Drug Clinical Trial Institution, Wuxi People' Hospital, Nanjing Medical University, Wuxi 214023, China.
Drug Clinical Trial Institution, Wuxi People' Hospital, Nanjing Medical University, Wuxi 214023, China.
J Chromatogr B Analyt Technol Biomed Life Sci. 2014 Apr 15;957:36-40. doi: 10.1016/j.jchromb.2014.03.004. Epub 2014 Mar 12.

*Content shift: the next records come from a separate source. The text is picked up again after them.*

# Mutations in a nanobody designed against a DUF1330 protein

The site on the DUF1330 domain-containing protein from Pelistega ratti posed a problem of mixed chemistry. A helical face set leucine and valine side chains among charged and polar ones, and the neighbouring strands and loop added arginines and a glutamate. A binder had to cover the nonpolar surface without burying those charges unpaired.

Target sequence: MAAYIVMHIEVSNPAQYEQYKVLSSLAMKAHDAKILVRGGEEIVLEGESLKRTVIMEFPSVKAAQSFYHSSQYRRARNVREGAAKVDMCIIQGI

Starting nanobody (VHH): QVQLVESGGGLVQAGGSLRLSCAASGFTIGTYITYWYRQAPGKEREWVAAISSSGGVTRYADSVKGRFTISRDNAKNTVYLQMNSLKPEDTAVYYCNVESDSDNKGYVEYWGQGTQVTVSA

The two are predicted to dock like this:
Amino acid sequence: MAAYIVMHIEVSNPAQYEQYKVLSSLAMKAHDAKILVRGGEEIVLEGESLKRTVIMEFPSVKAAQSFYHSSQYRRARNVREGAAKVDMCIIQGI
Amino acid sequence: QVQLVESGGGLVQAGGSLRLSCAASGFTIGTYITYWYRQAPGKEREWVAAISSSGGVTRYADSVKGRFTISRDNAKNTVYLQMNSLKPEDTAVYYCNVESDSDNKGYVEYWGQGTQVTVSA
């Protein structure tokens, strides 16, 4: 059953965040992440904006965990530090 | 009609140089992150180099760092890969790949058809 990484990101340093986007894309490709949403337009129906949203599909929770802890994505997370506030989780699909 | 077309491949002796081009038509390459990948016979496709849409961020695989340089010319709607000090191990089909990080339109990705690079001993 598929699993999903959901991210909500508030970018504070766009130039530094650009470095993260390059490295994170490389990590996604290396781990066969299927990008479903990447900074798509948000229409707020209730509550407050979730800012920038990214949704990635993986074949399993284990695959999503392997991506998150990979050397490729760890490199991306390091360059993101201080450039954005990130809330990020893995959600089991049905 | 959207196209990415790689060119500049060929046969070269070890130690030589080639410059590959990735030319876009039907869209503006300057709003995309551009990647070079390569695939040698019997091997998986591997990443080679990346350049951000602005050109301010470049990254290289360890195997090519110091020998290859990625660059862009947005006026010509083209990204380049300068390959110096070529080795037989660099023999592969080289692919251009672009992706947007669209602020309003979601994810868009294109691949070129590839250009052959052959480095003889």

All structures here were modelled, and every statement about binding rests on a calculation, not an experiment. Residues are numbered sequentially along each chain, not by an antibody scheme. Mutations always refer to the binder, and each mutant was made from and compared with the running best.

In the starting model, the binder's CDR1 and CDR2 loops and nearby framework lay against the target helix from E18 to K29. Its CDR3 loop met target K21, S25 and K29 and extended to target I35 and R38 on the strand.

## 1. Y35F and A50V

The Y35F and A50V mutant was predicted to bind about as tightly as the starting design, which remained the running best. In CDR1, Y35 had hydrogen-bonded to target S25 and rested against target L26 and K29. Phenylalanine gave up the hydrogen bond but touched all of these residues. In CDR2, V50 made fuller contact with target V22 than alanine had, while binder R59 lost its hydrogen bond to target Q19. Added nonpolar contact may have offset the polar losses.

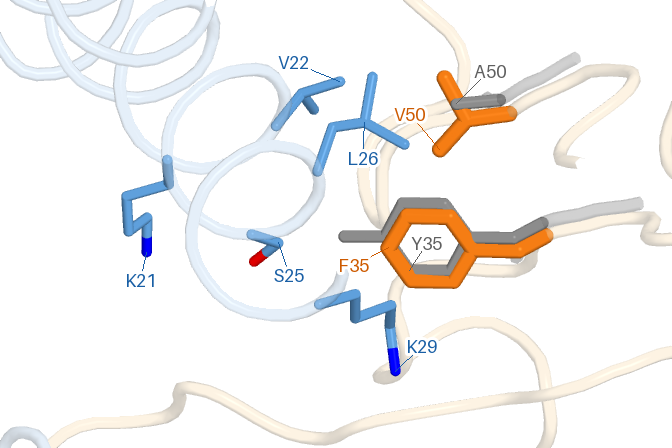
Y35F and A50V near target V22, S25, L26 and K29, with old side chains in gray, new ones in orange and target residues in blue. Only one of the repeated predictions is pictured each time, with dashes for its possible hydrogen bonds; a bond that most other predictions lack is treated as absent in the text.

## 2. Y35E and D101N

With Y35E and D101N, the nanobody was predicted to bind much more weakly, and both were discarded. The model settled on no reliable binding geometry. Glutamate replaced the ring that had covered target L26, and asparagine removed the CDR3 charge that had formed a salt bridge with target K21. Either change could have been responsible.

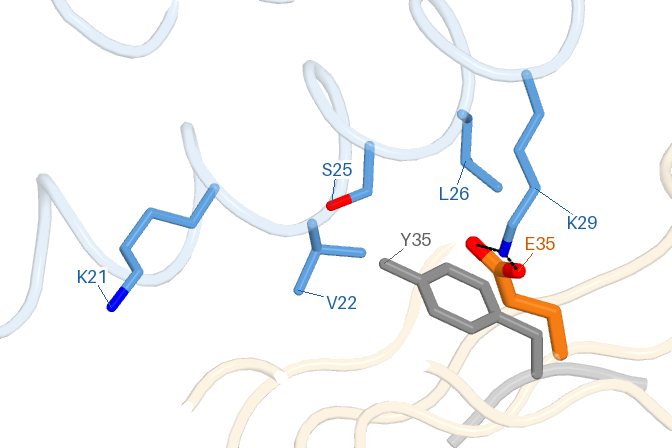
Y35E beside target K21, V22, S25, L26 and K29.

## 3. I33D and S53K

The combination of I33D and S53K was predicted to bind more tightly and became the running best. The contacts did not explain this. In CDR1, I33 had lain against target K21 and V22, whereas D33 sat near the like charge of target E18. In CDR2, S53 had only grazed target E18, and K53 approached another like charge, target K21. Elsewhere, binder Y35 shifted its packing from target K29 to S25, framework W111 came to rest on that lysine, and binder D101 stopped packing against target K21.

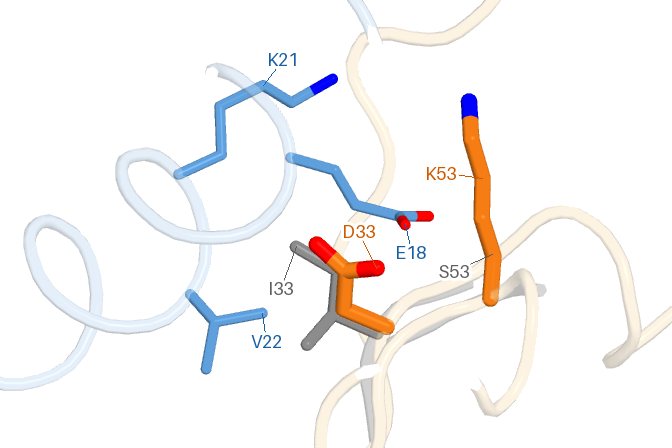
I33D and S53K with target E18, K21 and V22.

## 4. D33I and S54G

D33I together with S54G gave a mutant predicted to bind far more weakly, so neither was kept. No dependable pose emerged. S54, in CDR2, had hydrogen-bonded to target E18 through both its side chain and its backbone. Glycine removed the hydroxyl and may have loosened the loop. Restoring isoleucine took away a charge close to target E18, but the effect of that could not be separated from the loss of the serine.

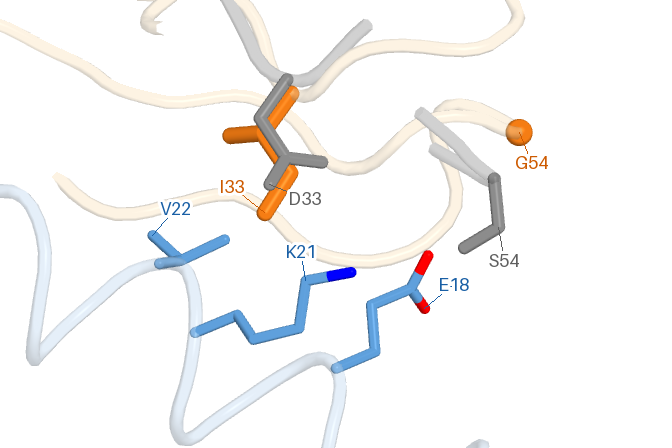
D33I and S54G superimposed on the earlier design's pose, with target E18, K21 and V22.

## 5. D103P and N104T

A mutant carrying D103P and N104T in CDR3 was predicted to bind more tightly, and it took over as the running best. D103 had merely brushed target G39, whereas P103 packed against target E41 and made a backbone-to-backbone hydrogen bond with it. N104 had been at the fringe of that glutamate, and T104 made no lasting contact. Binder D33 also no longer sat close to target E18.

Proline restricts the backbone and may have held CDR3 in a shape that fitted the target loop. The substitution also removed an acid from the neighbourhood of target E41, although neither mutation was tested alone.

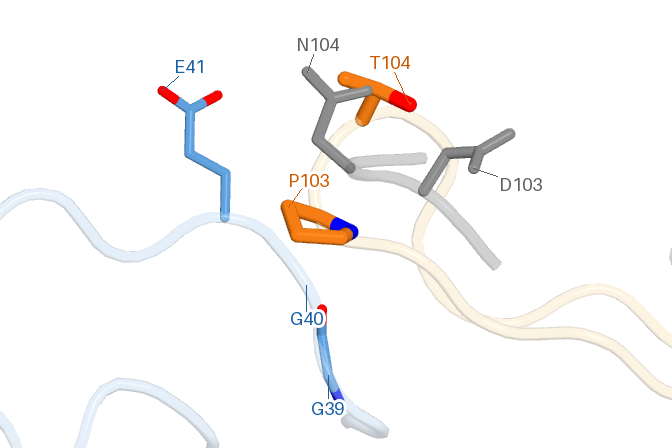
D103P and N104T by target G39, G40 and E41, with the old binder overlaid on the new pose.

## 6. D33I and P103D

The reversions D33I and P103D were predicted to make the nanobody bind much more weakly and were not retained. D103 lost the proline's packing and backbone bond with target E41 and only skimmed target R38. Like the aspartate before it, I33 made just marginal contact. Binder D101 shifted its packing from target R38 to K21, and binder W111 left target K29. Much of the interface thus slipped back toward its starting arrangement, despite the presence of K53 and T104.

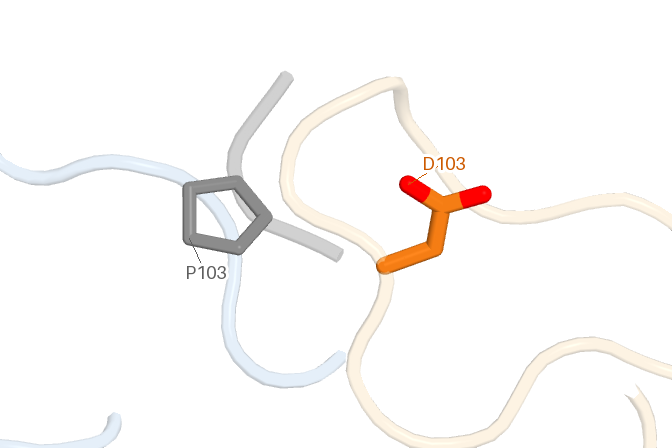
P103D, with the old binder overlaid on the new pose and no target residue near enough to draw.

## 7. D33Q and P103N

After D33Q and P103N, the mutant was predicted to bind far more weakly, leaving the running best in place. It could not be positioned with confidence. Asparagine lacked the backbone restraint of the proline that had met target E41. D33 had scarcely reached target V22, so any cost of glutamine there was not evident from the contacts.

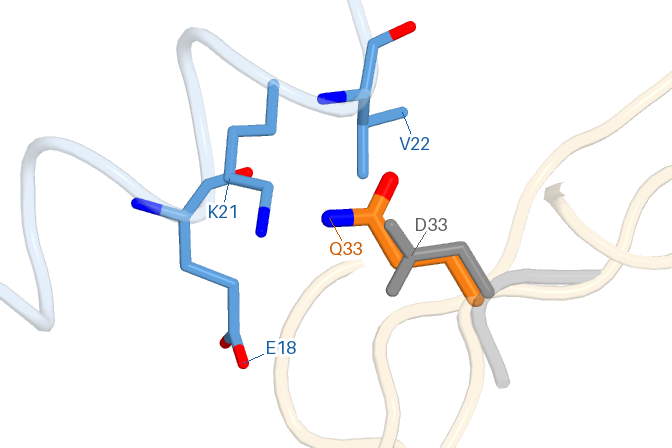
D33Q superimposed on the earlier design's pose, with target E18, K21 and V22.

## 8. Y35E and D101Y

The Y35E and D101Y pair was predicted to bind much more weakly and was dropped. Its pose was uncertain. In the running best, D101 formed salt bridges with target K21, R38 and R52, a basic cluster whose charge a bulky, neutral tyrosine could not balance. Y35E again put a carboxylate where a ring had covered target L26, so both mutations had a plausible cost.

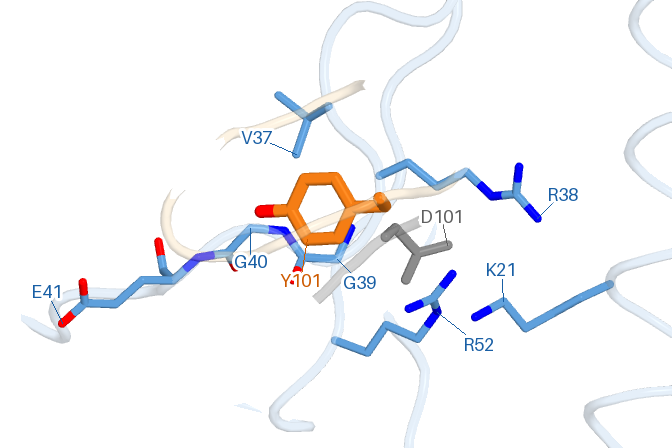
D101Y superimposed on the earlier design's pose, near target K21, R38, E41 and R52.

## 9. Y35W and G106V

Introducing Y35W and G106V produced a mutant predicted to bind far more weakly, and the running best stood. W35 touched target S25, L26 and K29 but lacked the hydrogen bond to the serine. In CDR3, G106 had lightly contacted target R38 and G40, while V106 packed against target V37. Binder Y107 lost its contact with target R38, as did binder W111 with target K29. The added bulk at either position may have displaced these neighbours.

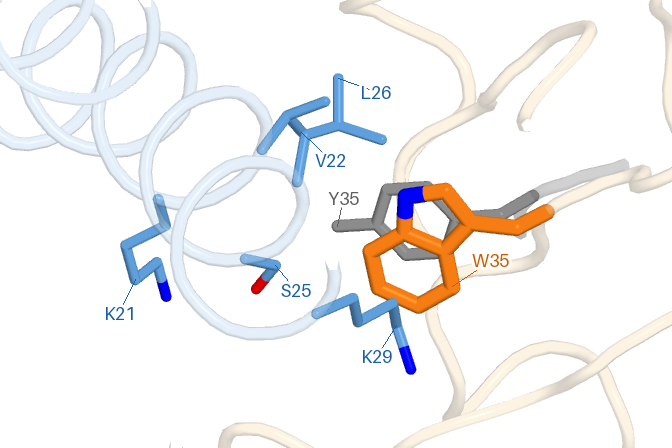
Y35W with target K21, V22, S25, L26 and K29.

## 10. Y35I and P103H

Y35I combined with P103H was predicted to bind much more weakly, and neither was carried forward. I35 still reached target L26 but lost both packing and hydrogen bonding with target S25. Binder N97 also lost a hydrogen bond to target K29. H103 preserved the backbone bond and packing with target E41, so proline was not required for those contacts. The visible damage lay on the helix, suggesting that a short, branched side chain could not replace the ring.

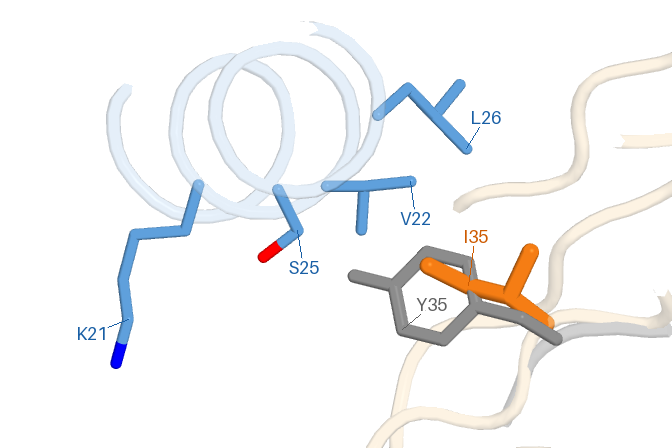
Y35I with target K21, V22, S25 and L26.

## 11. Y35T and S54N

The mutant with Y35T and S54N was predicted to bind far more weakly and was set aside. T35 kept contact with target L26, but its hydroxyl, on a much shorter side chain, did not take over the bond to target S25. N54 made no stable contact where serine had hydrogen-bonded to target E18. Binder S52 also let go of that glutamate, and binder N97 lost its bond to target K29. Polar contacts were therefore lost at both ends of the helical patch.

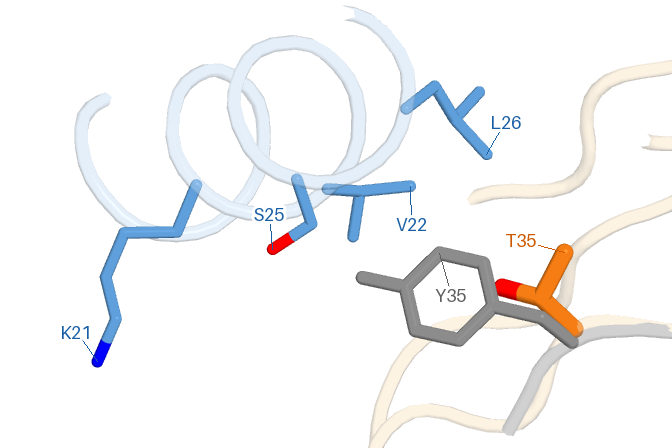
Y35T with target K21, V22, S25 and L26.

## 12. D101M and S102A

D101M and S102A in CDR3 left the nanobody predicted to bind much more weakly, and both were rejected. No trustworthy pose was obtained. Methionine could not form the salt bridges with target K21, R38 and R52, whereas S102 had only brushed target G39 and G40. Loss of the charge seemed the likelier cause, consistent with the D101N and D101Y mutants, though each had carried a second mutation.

A high-performance liquid chromatographic-tandem mass spectrometric (HPLC-MS/MS) method was developed and validated to determine sitafloxacin in human plasma with dextrorphan as internal standard. Chromatographic separation was performed on a ZORBAX SB-C18 column (3.5μm, 2.1mm×100mm) with the mobile phase of methanol/water (containing 0.1% formic acid) (46:54, v/v) at a flow rate of 0.2mL/min. Quantification was performed using multiple-reaction monitoring of the transitions at m/z 410.2 → 392.2 for sitafloxacin and m/z 258.1 → 157.1 for dextrorphan, respectively. The calibration curve was linear over the range of 5-2500ng/mL with the lower limit of quantification of 5ng/mL for sitafloxacin. The intra- and inter-day precisions were less than 8.3% and the deviations of assay accuracies were within ±4.1%. Sitafloxacin was sufficiently stable under all relevant analytical conditions. This method was successfully applied to the pharmacokinetic study of sitafloxacin in healthy Chinese volunteers.
建立并验证了一种高效液相色谱-串联质谱法(HPLC-MS/MS),用于测定人血浆中的司他沙星,以内标右啡烷为定量分析物。采用 ZORBAX SB-C18 柱(3.5μm,2.1mm×100mm),以甲醇/水(含 0.1%甲酸)(46:54,v/v)为流动相,流速为 0.2mL/min,实现色谱分离。司他沙星和内标右啡烷的检测分别采用 m/z 410.2→392.2 和 m/z 258.1→157.1 的多重反应监测模式进行定量分析。司他沙星在 5-2500ng/mL 浓度范围内线性良好,定量下限为 5ng/mL。日内和日间精密度均小于 8.3%,测定准确度的偏差在±4.1%范围内。司他沙星在所有相关分析条件下均稳定。该方法成功应用于健康中国志愿者的司他沙星药代动力学研究。